The boom that rattled windows and nerves in a wide swath of Pima County Wednesday night was a sonic boom from a plane based at Luke Air Force Base near Phoenix.
What was that? That's what thousands of Tucsonans have been asking since something created a huge boom last night. It rattled windows and rattled nerves.
In the clear light of day the boom that shook the night is a booming topic of conversation.
Denise Carrillo did not hear it. And she feels left out.
"I heard about it on Facebook and then last night on the news. Why didn't I get to hear this I missed it. People's houses shook. I didn't hear anything. I didn't feel anything."
Susan Beck did hear it.
"We heard a big thud and shudder and the windows shook."
But she can do more than say, "what was that?" She's a professor in U of A Geosciences department so she can check it out on the seismograph normally used to measure earthquakes.
KGUN 9 reporter Craig Smith asked: "The usual suspects on this sort of thing would be supersonic aircraft blasting at the mines. What does this tell you about where it may have come from?"
Professor Beck: "It tells me it was probably close by but it definitely was not an earthquake. Earthquakes have a very different signal than this."

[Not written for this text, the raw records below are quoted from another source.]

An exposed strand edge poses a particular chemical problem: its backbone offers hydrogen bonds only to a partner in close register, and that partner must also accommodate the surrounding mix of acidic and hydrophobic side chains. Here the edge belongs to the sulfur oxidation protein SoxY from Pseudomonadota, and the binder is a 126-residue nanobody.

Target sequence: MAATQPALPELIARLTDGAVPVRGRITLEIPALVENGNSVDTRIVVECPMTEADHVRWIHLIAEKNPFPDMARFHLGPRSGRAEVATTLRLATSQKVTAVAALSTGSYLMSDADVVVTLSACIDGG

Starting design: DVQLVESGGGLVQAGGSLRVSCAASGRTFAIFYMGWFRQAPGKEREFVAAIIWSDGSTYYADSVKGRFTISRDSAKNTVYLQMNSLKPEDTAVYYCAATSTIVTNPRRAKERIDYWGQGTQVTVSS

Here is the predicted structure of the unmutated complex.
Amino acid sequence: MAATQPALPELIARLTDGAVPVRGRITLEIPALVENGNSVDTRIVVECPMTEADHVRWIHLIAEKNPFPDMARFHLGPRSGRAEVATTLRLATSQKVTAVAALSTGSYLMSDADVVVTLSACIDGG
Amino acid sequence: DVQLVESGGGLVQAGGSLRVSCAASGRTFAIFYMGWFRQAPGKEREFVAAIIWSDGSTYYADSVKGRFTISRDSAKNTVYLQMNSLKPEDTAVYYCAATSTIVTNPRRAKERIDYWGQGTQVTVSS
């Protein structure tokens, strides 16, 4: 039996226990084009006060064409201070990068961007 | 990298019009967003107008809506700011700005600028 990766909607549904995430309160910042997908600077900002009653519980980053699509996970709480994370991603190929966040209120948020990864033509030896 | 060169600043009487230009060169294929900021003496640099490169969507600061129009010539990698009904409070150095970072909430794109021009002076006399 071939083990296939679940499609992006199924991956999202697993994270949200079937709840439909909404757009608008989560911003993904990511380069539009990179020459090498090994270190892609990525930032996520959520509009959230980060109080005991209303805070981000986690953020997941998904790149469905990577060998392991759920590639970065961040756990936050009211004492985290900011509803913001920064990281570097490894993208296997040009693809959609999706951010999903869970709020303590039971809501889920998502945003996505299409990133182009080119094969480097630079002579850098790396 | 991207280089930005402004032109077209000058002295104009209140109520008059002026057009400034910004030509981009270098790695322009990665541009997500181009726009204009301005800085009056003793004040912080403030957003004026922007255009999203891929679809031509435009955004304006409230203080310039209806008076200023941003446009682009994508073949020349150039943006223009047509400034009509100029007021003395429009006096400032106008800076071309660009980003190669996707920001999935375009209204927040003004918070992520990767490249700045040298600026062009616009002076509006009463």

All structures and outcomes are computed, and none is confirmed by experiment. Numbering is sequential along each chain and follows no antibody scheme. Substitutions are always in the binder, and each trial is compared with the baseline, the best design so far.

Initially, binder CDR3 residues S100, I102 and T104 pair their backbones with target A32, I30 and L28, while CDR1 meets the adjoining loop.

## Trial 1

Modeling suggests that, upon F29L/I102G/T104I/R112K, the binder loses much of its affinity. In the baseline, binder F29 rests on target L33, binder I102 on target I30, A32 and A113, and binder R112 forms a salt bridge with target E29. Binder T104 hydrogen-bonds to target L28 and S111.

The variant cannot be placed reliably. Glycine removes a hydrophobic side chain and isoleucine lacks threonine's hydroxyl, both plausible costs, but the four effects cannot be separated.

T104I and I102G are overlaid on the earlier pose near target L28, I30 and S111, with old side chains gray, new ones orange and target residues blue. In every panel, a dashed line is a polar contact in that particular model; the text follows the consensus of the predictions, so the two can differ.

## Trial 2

From the seismograph reading she could not say for sure if the noise was a sonic boom but could conclude the sound probably formed in the air and was not vibrations the seismograph picked up from the ground.
There was a lot of glass damage in Tucson last April when a pilot practicing for the Davis Monthan airshow pushed a little too hard.
Compare the reading for Wednesday night to the reading from last year's sonic boom and Susan Beck sees some similarities.
At the time we talked with Professor Beck, we had checked with everyone who flies supersonic aircraft in Arizona, including Luke Air Force Base and the Marine Air Station in Yuma.
Craig Smith asked Beck: "Is it possible if no one owns up to this we may never know?"
Beck: "I suspect that's the case. With one record it woe be hard to figure out the source. If it was recorded on multiple seismic stations then it's possible to figure out the direction it's coming from."
Now we do know Luke Air Force Base has conceded one of its pilots broke the sound barrier near Sells and Kitt Peak but a base spokesman says the pilot was in an area and at an altitude where flying supersonic is permissible. Generally flying supersonic is only permitted in military air space or over open ocean.